DeepSeek Runs Successfully on Domestic Chips
On April 24th, the preview version of DeepSeek V4 was released, and this model achieved deep compatibility with domestic chips such as Huawei's Ascend. This marks a crucial step for China's AI industry in reducing its dependence on NVIDIA's CUDA ecosystem.
Over the past decade or more, NVIDIA's real moat has never been just its GPU hardware itself but the software ecosystem formed by "CUDA + hardware." Millions of developers around the world have long been accustomed to CUDA's programming model, toolchains, and debugging systems. A large number of AI frameworks, operators, and industry models are also built on CUDA. To some extent, the AI industry has long assumed that top - tier models must run in the CUDA ecosystem.

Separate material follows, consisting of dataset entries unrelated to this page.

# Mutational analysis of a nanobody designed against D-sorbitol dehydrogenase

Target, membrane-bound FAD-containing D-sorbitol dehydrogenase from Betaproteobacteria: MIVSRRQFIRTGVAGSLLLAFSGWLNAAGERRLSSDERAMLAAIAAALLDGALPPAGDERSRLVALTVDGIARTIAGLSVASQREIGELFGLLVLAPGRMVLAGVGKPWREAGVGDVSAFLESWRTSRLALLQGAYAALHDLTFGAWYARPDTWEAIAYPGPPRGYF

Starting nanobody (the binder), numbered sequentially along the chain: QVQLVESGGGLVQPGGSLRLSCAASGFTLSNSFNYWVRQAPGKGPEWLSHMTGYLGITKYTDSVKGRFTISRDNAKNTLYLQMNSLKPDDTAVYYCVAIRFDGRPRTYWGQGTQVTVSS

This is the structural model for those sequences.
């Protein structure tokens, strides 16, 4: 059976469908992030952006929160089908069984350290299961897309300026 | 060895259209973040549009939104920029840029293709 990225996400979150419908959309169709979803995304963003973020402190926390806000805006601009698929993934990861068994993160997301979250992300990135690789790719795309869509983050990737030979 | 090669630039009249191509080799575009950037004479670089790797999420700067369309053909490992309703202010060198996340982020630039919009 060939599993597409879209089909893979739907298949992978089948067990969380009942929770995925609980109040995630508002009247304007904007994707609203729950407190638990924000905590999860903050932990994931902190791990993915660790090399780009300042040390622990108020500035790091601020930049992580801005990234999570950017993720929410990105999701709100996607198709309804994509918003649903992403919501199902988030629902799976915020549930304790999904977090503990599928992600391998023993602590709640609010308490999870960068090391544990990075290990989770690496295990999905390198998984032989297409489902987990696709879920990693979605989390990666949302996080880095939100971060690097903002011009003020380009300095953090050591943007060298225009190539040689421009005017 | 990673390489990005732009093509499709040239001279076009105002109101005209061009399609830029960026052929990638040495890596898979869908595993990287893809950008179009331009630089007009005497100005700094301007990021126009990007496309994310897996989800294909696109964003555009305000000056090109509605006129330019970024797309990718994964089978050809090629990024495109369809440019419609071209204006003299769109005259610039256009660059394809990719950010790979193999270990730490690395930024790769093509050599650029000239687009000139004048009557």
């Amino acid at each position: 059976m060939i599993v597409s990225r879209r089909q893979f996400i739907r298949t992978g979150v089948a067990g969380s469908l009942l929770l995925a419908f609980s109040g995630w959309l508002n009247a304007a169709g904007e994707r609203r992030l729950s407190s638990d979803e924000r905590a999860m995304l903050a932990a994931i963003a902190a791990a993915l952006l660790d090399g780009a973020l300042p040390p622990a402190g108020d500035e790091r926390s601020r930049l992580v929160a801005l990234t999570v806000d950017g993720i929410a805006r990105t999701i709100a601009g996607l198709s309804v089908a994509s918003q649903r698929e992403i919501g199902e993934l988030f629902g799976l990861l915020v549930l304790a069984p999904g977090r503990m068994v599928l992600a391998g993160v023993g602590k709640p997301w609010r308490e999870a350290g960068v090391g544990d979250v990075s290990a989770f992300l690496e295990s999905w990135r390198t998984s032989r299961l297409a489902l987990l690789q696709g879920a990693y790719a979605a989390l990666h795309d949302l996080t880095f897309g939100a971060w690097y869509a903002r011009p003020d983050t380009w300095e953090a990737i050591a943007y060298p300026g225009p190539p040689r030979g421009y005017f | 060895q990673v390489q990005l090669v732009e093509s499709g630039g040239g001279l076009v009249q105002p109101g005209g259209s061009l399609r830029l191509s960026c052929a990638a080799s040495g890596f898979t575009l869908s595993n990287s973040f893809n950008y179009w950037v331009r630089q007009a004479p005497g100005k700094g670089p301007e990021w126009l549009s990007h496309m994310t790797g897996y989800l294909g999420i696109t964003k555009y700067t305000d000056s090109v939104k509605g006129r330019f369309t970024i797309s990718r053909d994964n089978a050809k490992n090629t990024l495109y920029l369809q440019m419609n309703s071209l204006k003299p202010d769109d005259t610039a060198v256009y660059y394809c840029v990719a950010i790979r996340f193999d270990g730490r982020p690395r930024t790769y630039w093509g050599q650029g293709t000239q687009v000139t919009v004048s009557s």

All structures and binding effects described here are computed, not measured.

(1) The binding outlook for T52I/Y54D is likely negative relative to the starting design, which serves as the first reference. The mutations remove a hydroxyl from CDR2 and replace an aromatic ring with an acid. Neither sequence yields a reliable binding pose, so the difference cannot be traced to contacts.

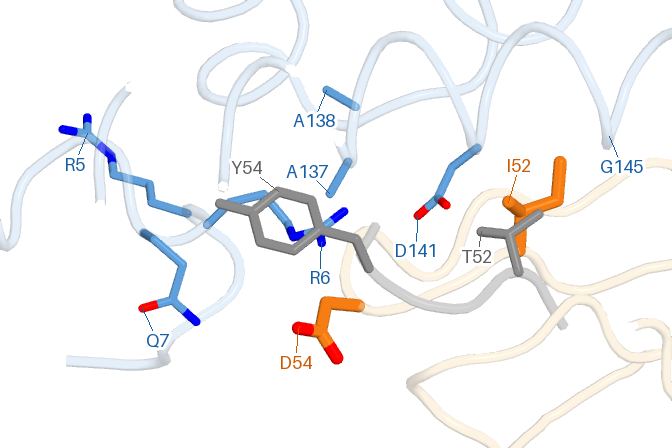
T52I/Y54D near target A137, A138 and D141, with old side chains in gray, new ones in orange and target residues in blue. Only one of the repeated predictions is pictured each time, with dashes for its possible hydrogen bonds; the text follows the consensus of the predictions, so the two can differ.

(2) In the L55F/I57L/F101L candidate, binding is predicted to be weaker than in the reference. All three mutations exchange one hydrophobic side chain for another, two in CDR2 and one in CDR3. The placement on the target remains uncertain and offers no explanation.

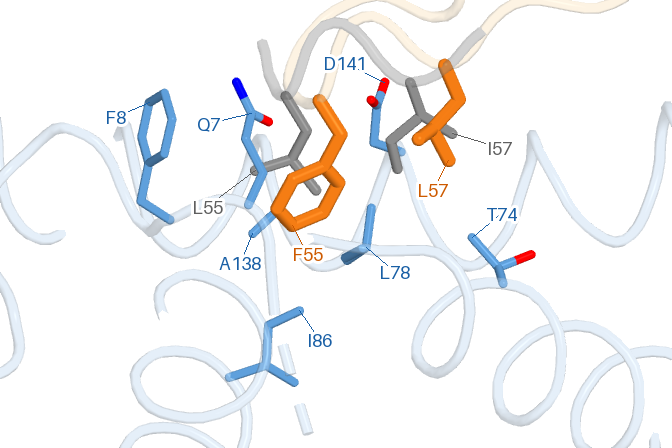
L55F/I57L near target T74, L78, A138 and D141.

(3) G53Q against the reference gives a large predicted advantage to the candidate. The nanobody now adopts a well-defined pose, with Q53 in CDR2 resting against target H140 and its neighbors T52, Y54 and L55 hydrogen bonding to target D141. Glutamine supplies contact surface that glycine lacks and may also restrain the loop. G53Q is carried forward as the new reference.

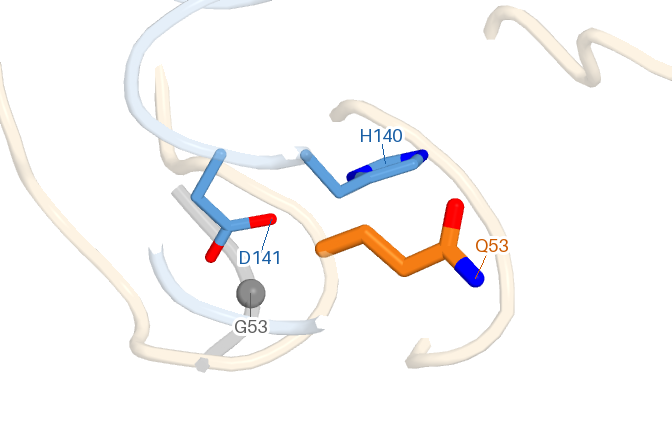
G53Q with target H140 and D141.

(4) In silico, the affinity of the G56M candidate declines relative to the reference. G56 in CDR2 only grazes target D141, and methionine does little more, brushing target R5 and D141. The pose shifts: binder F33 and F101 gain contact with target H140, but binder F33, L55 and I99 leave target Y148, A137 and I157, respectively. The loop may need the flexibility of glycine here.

The collaboration between DeepSeek V4 and domestic chips has shaken this assumption for the first time. This means that a complete closed - loop of "top - tier model + domestic computing power + domestic software stack" has emerged in China - not only are the chips being localized, but the training frameworks, compilers, operator libraries, and development tools are also gradually reducing their dependence on the CUDA system.

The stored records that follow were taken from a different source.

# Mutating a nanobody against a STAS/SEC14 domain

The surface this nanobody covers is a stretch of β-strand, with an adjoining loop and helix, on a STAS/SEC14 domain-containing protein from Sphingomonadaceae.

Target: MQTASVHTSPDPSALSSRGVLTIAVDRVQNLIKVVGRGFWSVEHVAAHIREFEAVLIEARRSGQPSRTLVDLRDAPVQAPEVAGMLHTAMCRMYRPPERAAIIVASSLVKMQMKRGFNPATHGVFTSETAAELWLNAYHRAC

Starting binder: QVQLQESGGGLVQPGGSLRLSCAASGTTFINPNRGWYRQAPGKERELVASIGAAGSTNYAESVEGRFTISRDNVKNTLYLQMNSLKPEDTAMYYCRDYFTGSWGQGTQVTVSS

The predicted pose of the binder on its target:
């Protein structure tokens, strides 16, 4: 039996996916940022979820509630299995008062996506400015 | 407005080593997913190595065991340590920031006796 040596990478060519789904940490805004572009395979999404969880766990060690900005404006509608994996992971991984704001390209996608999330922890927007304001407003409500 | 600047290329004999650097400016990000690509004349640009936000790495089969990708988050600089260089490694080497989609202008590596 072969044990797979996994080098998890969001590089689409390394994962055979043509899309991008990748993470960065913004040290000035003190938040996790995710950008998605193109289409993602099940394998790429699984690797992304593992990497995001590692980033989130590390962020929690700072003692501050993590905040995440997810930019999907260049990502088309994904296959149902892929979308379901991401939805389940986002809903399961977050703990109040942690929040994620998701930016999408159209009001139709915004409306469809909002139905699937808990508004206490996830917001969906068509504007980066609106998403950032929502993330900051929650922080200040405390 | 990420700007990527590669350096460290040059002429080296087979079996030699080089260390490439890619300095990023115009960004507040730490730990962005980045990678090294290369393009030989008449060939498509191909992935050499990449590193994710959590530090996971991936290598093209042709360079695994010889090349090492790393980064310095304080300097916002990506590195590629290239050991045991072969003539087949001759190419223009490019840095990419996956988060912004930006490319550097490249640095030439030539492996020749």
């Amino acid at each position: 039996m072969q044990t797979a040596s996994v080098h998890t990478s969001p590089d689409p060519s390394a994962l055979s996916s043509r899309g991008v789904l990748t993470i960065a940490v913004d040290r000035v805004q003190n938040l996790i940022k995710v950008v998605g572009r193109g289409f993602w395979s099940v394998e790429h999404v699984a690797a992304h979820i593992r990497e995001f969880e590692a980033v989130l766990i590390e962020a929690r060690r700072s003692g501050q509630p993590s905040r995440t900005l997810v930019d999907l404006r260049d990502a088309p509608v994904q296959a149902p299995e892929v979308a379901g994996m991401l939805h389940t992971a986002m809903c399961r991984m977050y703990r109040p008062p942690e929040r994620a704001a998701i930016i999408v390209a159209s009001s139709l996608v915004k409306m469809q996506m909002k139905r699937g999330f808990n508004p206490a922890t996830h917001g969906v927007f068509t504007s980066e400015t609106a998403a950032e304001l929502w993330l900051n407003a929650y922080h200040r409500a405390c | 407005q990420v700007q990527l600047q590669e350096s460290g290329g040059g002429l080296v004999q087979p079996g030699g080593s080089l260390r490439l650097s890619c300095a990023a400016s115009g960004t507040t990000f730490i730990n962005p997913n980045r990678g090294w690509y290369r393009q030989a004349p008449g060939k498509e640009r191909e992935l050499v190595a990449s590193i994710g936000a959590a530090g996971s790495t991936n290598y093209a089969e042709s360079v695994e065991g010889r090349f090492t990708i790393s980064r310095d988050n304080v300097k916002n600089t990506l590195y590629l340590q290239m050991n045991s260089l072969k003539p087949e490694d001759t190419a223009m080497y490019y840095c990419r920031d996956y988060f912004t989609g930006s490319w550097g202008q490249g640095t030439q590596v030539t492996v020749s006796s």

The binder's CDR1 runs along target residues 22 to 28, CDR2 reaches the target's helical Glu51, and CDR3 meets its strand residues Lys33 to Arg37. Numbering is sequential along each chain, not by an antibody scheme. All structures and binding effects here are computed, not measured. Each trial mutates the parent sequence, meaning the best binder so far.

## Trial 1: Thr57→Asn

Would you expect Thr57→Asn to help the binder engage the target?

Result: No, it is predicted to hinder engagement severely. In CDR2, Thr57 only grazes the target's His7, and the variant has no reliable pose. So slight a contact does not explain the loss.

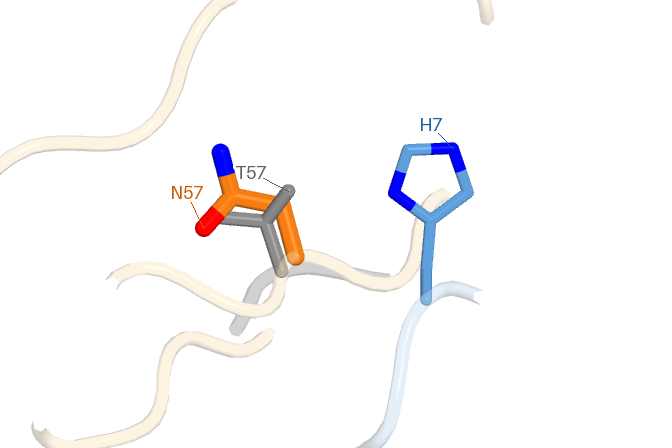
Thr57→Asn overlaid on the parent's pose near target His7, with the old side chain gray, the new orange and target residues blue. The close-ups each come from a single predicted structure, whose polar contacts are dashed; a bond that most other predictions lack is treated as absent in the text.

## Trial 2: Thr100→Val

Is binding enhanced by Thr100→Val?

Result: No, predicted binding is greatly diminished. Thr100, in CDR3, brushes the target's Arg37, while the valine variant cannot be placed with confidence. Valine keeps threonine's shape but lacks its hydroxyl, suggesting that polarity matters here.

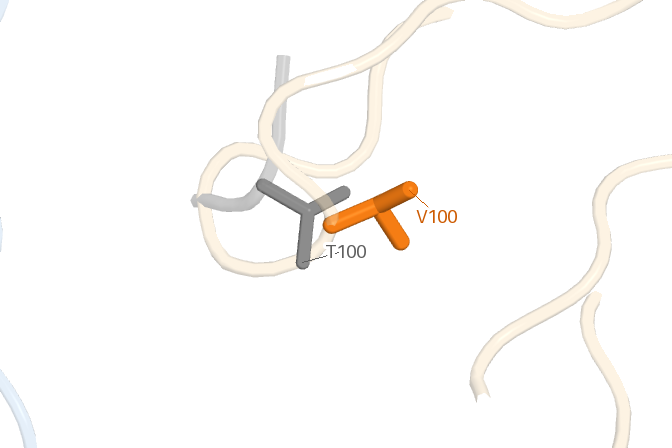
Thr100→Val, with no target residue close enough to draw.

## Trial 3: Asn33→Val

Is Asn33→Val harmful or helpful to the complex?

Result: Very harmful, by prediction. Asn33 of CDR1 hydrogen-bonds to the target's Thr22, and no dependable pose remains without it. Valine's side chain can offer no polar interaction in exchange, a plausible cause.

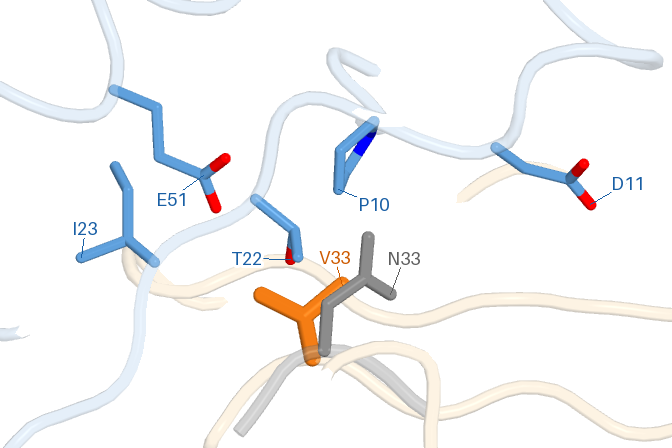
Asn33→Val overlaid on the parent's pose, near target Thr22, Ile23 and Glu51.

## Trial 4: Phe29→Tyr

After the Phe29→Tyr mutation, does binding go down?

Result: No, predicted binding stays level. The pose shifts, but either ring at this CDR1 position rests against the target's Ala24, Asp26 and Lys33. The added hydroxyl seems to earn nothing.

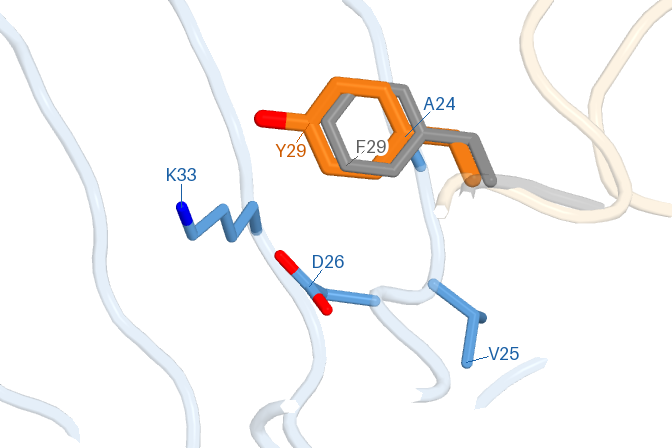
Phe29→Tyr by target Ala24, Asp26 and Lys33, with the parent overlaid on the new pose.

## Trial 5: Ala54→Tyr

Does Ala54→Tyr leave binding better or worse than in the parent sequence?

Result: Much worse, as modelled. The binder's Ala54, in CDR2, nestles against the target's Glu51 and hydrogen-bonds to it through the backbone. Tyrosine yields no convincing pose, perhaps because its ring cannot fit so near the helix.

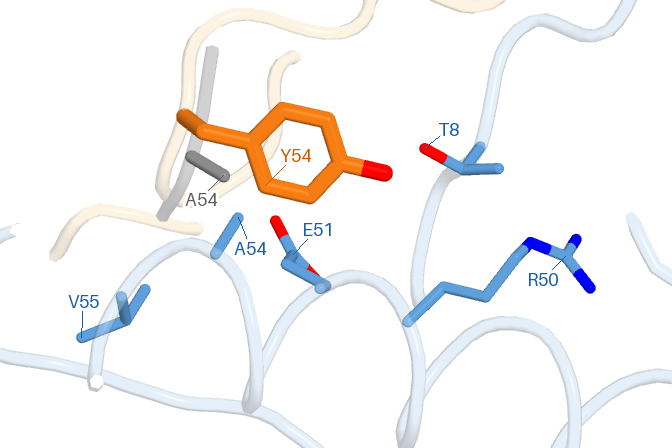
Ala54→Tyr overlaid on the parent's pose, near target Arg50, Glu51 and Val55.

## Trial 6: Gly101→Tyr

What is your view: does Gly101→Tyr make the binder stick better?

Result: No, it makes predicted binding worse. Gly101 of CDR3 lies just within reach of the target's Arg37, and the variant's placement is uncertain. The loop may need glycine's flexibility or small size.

This is why the key to future AI competition is no longer just the performance of a single card but who can truly build a developer ecosystem. Because the core of the ecosystem is always the developers: every developer who migrates from CUDA to a domestic platform will take away some of the stickiness of the original ecosystem. And the operators, tools, and industry models they develop on the new platform will further improve the domestic ecosystem, attracting more enterprises and developers to join, ultimately forming a positive cycle.
According to public data compiled by Future Technology Media, the developer ecosystems of domestic AI chip manufacturers have initially taken shape.
Among them, the scale of Huawei Ascend developers has reached about 4 million, accounting for nearly 80% of the total in the domestic AI chip camp, and the "leading effect" is emerging. Meanwhile, manufacturers such as T-Head and Moore Thread are also continuously increasing their investment in toolchain and community building. The domestic AI ecosystem is evolving from "single - point breakthroughs" to "system - level competition."
Conclusion
Technological blockades have never truly stifled innovation; they just redraw the competitive landscape.
China, a country with a population of 1.4 billion, has the world's most complex industrial scenarios, the largest group of engineers, and a market environment most willing to quickly implement new technologies. Once these capabilities are deeply integrated with domestic computing power platforms, the development path of AI may gradually shift from "catching up with the US" to "developing its own technological paradigm."
Jensen Huang has actually seen this trend. In the short term, NVIDIA's leading position in the CUDA ecosystem, GPU performance, and system capabilities remains undeniable. However, in the AI era, leading in a single technology does not mean leading forever. What truly determines the industry pattern is whether the ecosystem can continuously expand and self - evolve.
NVIDIA's walls are still thick, but the line of people in China trying to break them down is almost as long as the distance to Paris.